_Exercise description_
Everything below from the line with "Computed binding also" through the line with "With Pro103→Thr/Pro104→Leu, computed" should be copied exactly, and nothing else; leave out the pictures.

_Available data_
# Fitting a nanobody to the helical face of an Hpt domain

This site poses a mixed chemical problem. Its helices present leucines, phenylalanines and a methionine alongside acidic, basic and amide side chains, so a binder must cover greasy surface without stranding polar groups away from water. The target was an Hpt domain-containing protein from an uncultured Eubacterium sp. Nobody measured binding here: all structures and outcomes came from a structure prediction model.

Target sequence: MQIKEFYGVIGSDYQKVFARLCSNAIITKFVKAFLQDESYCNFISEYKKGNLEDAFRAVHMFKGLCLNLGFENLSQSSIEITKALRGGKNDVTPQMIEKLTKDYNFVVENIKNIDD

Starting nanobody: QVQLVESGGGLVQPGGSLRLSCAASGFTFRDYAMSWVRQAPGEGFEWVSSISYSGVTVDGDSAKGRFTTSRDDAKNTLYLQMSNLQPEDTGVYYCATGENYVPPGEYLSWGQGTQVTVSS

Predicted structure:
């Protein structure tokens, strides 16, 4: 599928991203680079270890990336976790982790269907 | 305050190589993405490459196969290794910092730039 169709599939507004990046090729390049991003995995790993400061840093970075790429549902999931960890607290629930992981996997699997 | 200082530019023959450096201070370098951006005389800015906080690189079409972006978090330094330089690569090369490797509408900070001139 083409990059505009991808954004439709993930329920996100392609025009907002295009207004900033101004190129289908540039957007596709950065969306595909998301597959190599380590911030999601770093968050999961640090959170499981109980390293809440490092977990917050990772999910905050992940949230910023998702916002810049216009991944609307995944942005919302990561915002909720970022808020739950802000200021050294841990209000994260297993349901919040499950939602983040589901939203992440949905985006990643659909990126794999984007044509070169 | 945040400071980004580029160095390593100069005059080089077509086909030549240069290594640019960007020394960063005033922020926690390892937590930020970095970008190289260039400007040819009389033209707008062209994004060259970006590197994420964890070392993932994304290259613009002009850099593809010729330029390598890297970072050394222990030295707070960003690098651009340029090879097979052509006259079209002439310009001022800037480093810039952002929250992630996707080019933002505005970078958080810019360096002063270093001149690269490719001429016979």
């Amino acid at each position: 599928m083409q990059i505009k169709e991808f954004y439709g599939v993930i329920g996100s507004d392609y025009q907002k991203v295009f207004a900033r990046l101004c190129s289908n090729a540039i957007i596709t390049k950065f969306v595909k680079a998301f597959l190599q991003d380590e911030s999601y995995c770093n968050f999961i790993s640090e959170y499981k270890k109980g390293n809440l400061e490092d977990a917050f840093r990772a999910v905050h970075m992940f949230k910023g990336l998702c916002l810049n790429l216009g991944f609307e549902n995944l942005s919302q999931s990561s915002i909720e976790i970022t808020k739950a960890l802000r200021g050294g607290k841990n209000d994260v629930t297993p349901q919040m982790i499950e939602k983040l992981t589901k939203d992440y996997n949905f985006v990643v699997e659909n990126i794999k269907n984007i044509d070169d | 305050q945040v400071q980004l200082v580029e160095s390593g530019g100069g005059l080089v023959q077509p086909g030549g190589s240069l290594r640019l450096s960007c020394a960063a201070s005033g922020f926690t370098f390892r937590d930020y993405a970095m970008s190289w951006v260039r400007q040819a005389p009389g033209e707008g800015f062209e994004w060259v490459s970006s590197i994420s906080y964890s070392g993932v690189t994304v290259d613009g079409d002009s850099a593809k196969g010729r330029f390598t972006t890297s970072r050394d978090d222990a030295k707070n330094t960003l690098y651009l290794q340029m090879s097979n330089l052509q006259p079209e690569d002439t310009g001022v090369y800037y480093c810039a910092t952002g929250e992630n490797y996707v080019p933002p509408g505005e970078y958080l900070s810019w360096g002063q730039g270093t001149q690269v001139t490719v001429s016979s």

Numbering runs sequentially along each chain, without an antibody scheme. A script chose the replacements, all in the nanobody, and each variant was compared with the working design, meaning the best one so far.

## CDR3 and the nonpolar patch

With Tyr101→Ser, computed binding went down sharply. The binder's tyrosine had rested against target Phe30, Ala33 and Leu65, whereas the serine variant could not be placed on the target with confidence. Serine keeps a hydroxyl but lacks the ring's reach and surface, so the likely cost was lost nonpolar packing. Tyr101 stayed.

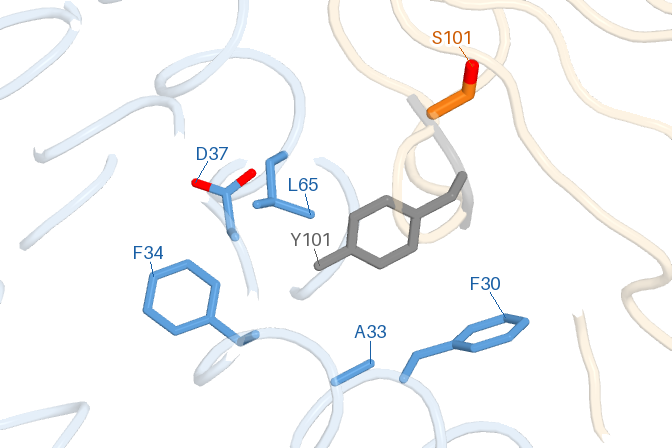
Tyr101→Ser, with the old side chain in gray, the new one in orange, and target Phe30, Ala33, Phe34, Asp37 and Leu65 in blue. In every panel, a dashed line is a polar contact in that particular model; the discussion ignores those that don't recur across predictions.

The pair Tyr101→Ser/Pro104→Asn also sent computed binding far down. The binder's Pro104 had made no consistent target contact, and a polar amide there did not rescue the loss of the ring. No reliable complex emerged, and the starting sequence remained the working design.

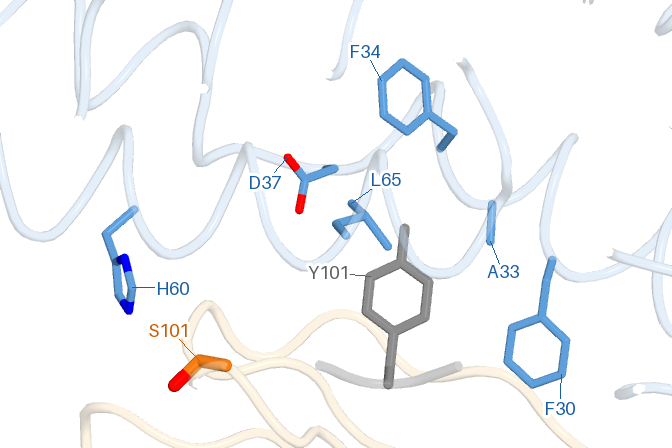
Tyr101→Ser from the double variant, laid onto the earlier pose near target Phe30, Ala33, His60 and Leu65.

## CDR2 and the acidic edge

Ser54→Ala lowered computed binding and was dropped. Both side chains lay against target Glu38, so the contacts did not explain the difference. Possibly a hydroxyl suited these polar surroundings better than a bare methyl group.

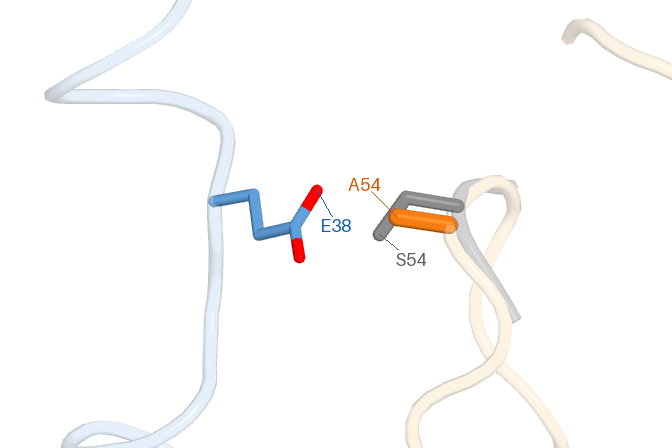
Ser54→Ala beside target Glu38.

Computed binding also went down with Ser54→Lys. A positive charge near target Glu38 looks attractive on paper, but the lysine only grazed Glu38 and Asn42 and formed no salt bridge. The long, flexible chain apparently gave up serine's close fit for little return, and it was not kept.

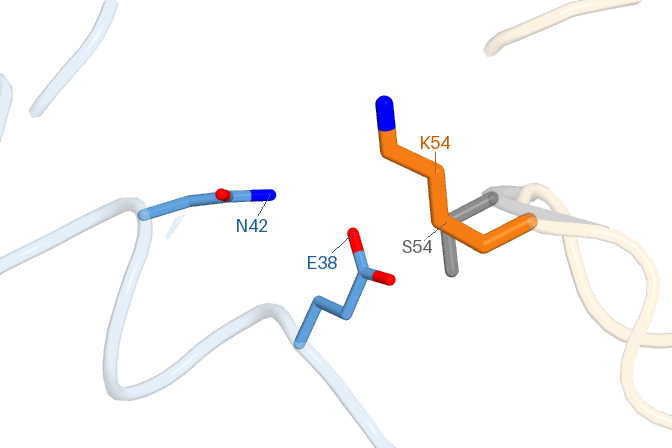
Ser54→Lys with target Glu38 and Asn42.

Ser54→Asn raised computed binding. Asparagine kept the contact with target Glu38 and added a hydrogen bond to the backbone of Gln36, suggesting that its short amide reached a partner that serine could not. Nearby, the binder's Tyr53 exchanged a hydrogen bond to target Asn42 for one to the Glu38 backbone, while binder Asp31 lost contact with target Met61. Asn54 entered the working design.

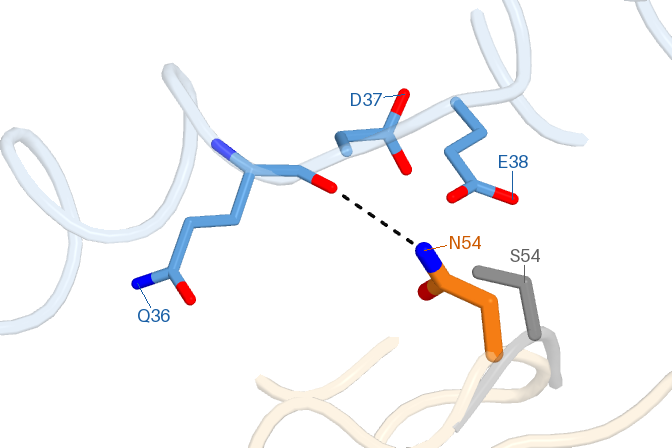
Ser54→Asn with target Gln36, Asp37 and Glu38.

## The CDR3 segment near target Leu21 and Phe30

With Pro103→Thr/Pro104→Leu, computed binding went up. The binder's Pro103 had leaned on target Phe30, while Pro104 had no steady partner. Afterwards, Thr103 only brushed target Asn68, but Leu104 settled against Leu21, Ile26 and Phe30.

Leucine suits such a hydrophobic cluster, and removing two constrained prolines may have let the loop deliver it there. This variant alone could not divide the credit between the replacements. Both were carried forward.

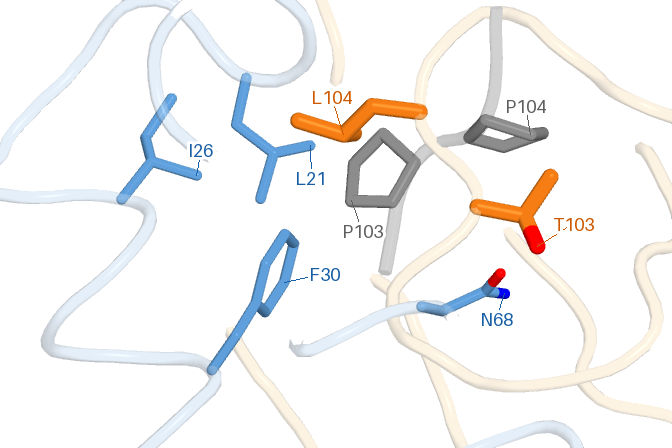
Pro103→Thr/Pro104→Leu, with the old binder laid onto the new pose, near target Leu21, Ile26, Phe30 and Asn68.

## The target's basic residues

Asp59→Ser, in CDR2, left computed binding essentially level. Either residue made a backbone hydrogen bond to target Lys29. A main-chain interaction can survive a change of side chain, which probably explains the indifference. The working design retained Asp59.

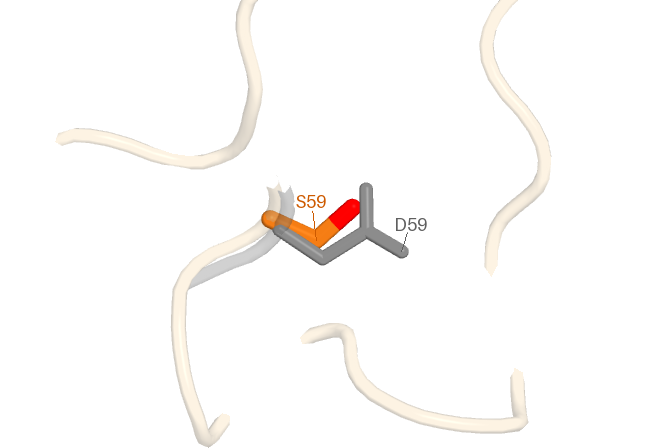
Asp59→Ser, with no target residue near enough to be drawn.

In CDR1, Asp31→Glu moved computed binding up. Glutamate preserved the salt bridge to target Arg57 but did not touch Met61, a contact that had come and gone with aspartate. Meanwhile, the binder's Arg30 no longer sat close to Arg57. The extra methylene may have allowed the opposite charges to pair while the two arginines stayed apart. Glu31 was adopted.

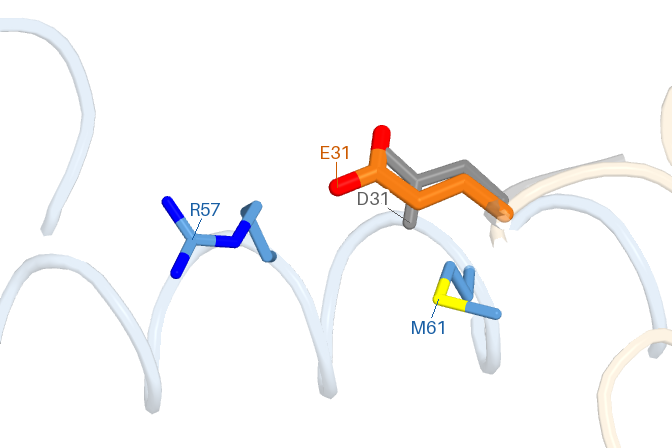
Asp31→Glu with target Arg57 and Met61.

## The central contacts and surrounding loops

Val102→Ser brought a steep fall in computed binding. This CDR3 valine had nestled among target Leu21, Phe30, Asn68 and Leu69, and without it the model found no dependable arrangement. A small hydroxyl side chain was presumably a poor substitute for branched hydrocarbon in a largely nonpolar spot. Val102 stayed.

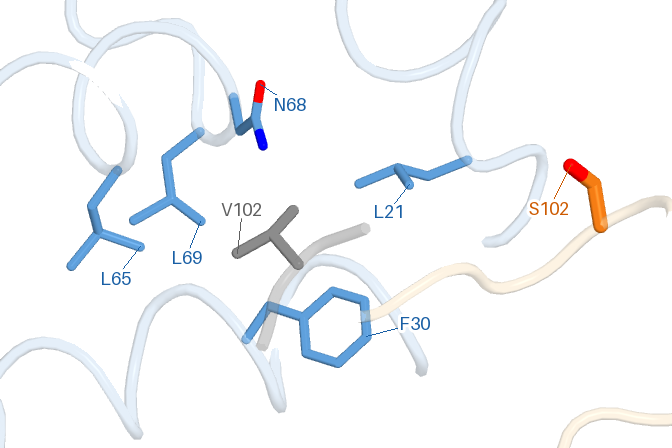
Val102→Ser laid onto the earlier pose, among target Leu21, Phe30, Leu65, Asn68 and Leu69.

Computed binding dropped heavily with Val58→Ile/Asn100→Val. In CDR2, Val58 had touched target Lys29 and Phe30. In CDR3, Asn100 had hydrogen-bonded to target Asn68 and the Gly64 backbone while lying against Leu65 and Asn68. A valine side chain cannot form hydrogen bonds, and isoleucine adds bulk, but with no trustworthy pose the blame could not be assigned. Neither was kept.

_Written answer_
Computed binding also went down with Ser54→Lys. A positive charge near target Glu38 looks attractive on paper, but the lysine only grazed Glu38 and Asn42 and formed no salt bridge. The long, flexible chain apparently gave up serine's close fit for little return, and it was not kept.

Ser54→Lys with target Glu38 and Asn42.

Ser54→Asn raised computed binding. Asparagine kept the contact with target Glu38 and added a hydrogen bond to the backbone of Gln36, suggesting that its short amide reached a partner that serine could not. Nearby, the binder's Tyr53 exchanged a hydrogen bond to target Asn42 for one to the Glu38 backbone, while binder Asp31 lost contact with target Met61. Asn54 entered the working design.

Ser54→Asn with target Gln36, Asp37 and Glu38.

## The CDR3 segment near target Leu21 and Phe30

With Pro103→Thr/Pro104→Leu, computed binding went up. The binder's Pro103 had leaned on target Phe30, while Pro104 had no steady partner. Afterwards, Thr103 only brushed target Asn68, but Leu104 settled against Leu21, Ile26 and Phe30.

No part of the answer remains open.